I can’t tell you how many times I have seen something like this in my 23 years of teaching. What I love, though, was the way he handled it.
Mr. B only counted the two originally written sentences. When he handed the papers back to the students, he told them they could see him at the end of class to discuss their grades. Of course, one of the cheaters came up to Mr. B.’s desk with fury in his eyes, for he knew the sentences on his paper were as superb as anything on the Internet. He demanded of Mr. B., “Why did you mark these sentences wrong?”
Without missing a beat, Mr. B. replied, “Why do you think they are right?”
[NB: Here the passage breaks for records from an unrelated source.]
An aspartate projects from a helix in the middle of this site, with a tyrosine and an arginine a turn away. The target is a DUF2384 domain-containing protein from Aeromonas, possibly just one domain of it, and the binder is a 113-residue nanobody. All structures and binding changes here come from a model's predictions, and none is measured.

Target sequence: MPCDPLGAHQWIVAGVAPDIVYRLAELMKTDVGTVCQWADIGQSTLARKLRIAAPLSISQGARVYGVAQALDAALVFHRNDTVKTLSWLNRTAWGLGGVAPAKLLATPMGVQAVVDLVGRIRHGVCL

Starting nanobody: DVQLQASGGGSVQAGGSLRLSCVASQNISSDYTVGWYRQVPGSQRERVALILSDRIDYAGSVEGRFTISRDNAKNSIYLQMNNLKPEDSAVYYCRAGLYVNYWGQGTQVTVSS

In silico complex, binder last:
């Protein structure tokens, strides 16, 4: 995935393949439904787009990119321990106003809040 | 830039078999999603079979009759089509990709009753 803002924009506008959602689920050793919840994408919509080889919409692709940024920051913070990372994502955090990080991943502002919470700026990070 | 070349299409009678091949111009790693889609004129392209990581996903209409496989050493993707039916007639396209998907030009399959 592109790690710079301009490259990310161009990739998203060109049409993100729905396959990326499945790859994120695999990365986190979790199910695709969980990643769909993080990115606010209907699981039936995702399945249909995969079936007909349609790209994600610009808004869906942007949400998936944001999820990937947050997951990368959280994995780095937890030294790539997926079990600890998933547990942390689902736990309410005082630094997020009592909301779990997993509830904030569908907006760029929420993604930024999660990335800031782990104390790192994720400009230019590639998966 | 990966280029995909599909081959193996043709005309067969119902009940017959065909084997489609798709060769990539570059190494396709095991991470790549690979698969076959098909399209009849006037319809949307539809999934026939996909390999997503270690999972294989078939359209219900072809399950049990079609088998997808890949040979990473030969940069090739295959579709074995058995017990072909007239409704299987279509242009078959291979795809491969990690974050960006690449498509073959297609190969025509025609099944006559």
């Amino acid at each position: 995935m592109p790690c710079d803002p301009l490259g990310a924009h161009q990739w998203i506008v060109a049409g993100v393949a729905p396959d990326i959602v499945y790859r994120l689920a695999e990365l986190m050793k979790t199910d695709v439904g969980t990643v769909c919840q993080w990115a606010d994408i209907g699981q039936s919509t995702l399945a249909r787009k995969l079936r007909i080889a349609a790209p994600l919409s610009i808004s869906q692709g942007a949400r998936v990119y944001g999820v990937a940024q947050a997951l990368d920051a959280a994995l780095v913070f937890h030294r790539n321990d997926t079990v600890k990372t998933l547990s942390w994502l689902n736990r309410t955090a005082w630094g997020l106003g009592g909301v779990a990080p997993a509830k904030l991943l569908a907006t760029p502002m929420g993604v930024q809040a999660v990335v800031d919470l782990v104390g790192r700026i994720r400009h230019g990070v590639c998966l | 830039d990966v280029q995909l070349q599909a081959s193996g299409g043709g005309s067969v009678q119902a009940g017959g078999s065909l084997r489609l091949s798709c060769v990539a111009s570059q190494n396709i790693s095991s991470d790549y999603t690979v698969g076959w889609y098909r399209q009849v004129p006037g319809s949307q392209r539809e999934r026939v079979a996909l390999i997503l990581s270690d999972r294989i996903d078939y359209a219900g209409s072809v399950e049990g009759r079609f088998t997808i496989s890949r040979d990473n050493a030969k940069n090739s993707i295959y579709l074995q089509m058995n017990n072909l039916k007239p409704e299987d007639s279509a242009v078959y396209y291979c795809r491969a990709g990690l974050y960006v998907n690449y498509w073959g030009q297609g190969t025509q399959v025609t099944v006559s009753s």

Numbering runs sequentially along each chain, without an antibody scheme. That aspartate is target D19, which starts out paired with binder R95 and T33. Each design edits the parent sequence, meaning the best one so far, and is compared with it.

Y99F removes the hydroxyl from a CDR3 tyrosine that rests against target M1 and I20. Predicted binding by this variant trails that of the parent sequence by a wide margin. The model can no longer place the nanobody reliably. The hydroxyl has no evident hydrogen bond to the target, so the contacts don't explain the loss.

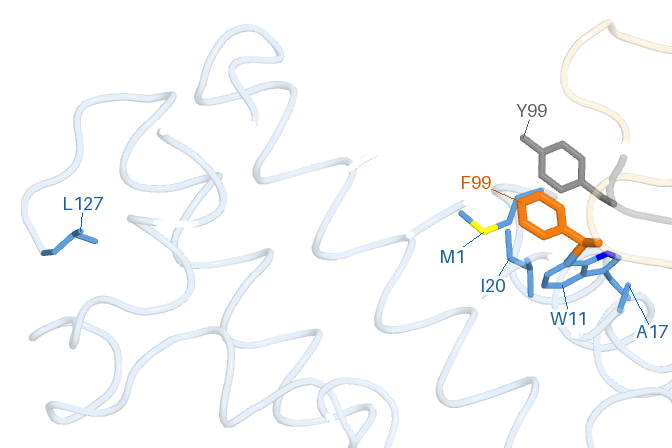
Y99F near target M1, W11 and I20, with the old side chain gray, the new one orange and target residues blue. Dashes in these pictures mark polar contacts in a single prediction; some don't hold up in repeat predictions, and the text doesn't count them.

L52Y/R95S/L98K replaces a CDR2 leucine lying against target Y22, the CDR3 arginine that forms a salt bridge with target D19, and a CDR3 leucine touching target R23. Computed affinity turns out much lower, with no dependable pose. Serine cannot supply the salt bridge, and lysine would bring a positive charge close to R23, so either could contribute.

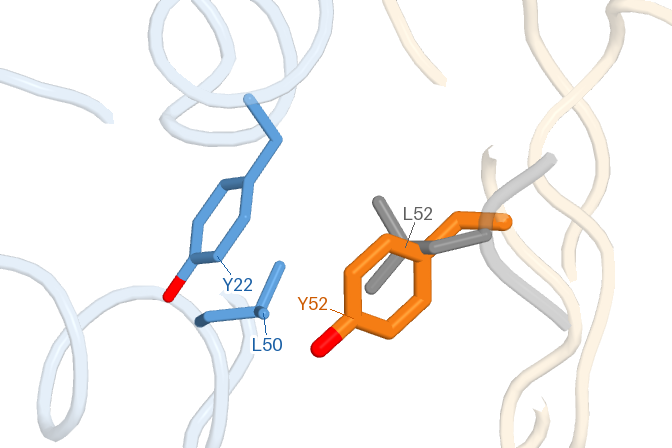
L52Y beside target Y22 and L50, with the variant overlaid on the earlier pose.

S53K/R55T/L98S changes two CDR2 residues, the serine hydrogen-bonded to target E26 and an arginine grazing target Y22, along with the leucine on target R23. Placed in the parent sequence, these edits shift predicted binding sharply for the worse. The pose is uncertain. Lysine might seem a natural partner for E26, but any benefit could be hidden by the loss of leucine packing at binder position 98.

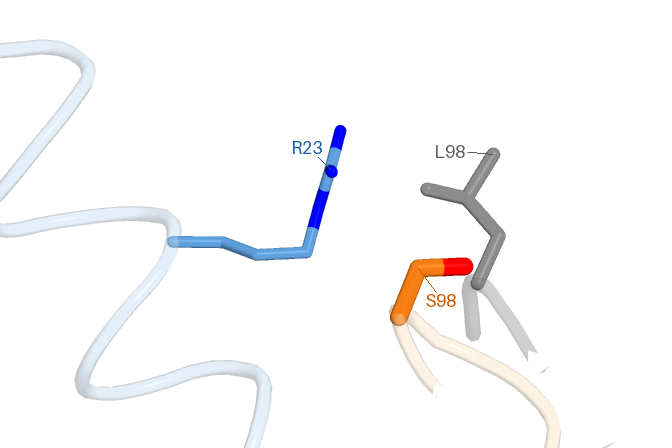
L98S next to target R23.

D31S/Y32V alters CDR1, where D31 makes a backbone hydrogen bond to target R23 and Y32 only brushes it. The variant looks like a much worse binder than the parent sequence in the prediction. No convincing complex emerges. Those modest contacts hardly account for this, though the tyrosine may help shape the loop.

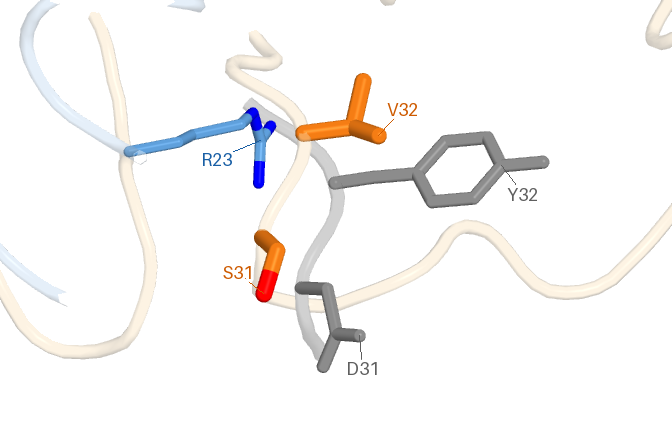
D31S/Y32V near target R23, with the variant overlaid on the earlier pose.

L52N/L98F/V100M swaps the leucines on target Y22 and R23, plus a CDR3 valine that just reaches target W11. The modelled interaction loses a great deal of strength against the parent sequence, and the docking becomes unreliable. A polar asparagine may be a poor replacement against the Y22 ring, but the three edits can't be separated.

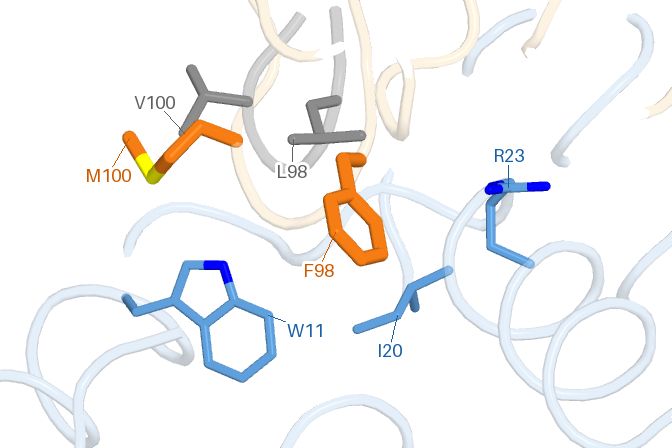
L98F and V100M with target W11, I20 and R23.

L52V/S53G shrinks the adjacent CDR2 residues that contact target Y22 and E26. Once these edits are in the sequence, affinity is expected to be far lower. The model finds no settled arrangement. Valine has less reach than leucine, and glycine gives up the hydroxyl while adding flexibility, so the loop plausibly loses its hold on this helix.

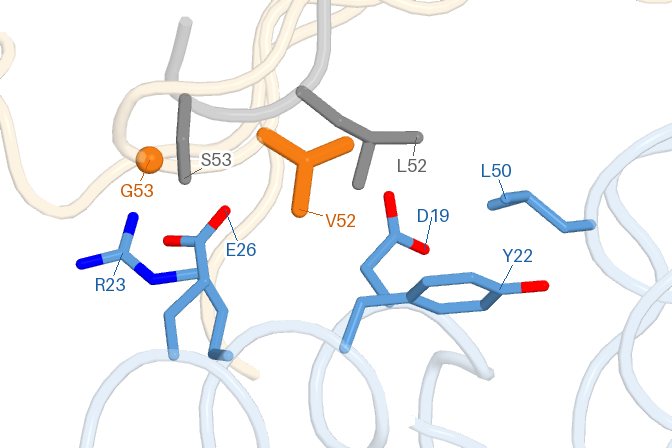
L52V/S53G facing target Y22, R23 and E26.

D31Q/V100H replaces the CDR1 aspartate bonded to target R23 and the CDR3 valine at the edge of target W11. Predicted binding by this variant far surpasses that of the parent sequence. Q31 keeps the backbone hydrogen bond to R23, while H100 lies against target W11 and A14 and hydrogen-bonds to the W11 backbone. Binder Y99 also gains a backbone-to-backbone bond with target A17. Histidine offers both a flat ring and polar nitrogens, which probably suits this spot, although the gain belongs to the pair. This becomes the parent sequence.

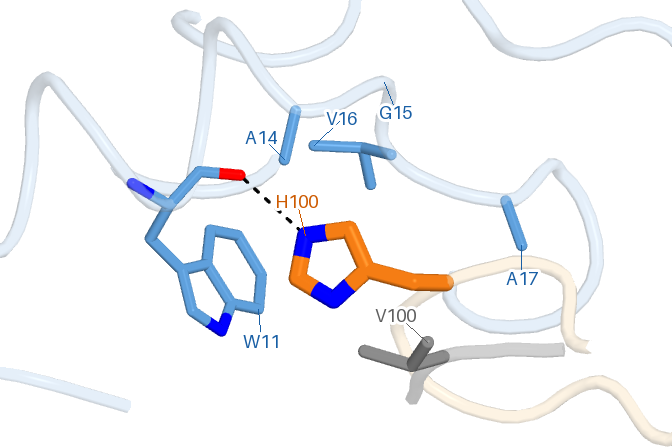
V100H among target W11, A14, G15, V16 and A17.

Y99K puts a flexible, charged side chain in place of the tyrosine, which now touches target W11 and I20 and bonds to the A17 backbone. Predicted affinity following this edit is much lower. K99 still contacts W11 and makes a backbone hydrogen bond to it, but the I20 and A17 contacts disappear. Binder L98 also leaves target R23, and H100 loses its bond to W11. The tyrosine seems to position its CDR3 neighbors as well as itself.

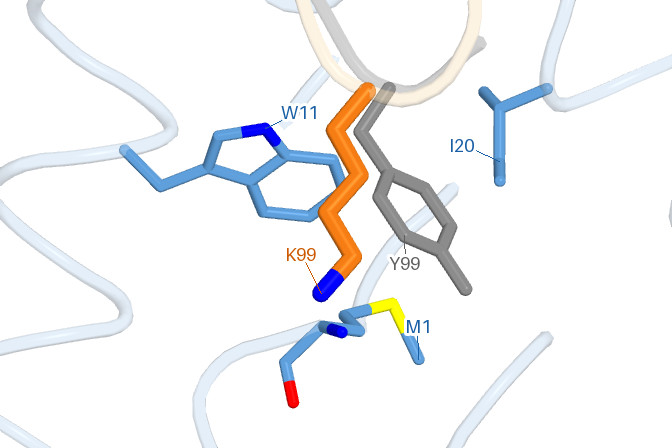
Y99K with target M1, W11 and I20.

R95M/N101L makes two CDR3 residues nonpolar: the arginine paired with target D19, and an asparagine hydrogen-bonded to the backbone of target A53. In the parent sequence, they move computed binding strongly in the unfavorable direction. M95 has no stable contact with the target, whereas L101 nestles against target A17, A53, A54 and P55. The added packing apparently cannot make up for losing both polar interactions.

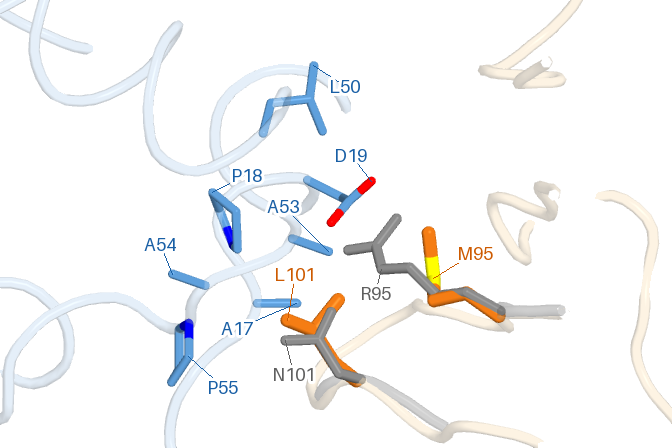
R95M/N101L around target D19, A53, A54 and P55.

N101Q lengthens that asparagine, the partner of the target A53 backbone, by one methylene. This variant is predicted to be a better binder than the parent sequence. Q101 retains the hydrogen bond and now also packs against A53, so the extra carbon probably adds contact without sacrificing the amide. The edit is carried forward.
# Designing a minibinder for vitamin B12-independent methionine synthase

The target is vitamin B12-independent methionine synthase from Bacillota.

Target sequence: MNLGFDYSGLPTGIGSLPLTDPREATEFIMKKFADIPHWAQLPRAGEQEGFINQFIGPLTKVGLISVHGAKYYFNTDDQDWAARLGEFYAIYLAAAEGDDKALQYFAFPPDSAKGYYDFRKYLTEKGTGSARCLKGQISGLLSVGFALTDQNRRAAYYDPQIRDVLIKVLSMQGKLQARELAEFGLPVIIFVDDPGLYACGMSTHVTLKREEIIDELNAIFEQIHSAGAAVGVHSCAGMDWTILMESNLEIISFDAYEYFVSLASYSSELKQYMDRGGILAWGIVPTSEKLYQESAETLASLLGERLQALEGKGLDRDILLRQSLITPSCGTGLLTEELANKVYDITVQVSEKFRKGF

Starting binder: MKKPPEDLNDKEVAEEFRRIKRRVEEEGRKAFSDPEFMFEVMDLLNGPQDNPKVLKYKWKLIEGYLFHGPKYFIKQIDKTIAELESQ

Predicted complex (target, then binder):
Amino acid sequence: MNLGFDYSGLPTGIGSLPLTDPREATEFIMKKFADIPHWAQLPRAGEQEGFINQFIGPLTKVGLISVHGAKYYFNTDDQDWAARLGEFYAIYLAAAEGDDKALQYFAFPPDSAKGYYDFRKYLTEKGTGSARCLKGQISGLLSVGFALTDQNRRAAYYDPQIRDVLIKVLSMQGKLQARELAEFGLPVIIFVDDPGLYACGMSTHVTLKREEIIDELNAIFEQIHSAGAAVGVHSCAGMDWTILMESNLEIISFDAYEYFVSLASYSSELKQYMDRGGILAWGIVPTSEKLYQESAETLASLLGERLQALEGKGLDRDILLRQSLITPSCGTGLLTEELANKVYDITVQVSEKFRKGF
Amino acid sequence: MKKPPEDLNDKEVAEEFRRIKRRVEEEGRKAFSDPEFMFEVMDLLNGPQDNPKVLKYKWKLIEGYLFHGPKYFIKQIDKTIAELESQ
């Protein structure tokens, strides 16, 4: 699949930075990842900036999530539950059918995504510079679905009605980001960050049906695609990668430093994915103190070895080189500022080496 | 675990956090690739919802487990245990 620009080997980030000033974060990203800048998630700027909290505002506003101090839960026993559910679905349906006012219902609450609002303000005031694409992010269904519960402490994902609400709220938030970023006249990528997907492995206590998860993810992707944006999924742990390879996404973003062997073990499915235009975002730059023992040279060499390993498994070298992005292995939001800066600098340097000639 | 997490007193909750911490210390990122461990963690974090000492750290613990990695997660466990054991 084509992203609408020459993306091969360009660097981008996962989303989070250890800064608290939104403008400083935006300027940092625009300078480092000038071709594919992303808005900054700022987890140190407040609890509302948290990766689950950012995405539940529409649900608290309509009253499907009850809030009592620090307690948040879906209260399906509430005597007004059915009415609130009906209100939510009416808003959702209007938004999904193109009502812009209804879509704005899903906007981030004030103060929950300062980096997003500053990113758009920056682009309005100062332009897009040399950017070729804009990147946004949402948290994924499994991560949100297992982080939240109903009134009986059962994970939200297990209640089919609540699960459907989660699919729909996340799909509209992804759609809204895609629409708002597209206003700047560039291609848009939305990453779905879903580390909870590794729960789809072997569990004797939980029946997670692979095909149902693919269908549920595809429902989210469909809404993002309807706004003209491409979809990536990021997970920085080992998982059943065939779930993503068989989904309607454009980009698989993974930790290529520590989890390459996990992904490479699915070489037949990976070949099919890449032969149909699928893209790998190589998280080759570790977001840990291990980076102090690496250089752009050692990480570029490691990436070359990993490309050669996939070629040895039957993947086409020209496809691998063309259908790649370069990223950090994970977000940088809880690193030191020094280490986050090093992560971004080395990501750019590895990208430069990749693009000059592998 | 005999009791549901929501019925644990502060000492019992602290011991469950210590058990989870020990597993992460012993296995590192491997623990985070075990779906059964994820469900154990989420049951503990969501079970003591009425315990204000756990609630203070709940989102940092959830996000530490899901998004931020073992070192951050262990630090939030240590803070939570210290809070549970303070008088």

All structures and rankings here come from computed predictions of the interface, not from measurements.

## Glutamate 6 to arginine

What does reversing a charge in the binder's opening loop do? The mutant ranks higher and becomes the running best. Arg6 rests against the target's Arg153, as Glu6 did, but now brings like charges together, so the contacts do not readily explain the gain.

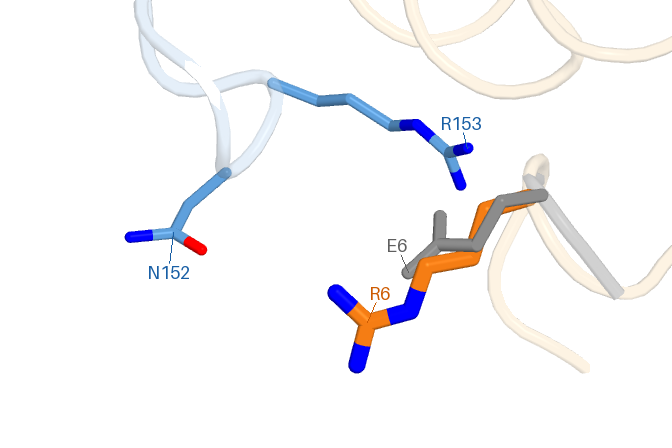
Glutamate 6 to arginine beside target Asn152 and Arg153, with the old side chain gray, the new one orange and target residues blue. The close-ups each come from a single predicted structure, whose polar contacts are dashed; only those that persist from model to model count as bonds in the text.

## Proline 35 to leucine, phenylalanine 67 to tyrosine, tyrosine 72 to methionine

The student paused, realizing he couldn’t say, “I copied them from a website.” So, he again demanded, “Why are they wrong?”
Mr. B. didn’t bite. Like Jethro Gibbs on NCIS, he asked again, “Why do you think they are right?” He could see the frustration building through the student’s body language. So, Mr. B. told the young man he would get full credit if he could explain why the sentences were correct. As the young man started to reply with his same question and same angry tone, Mr. B. opened up the window on his computer to his bookmark of the website with the sentences. No more words were needed. The student slinked back to his desk like a puppy that got caught digging up the flowers in the garden.
I do not like to be a “gotcha” teacher. And what I mean is someone who takes off points for using an indigo pen instead of a blue pen, or throws away any paper without a name. But, I do like a good story when someone purposely tries to beat the system and gets caught. Do you have a funny anecdote to share? I would love to read it.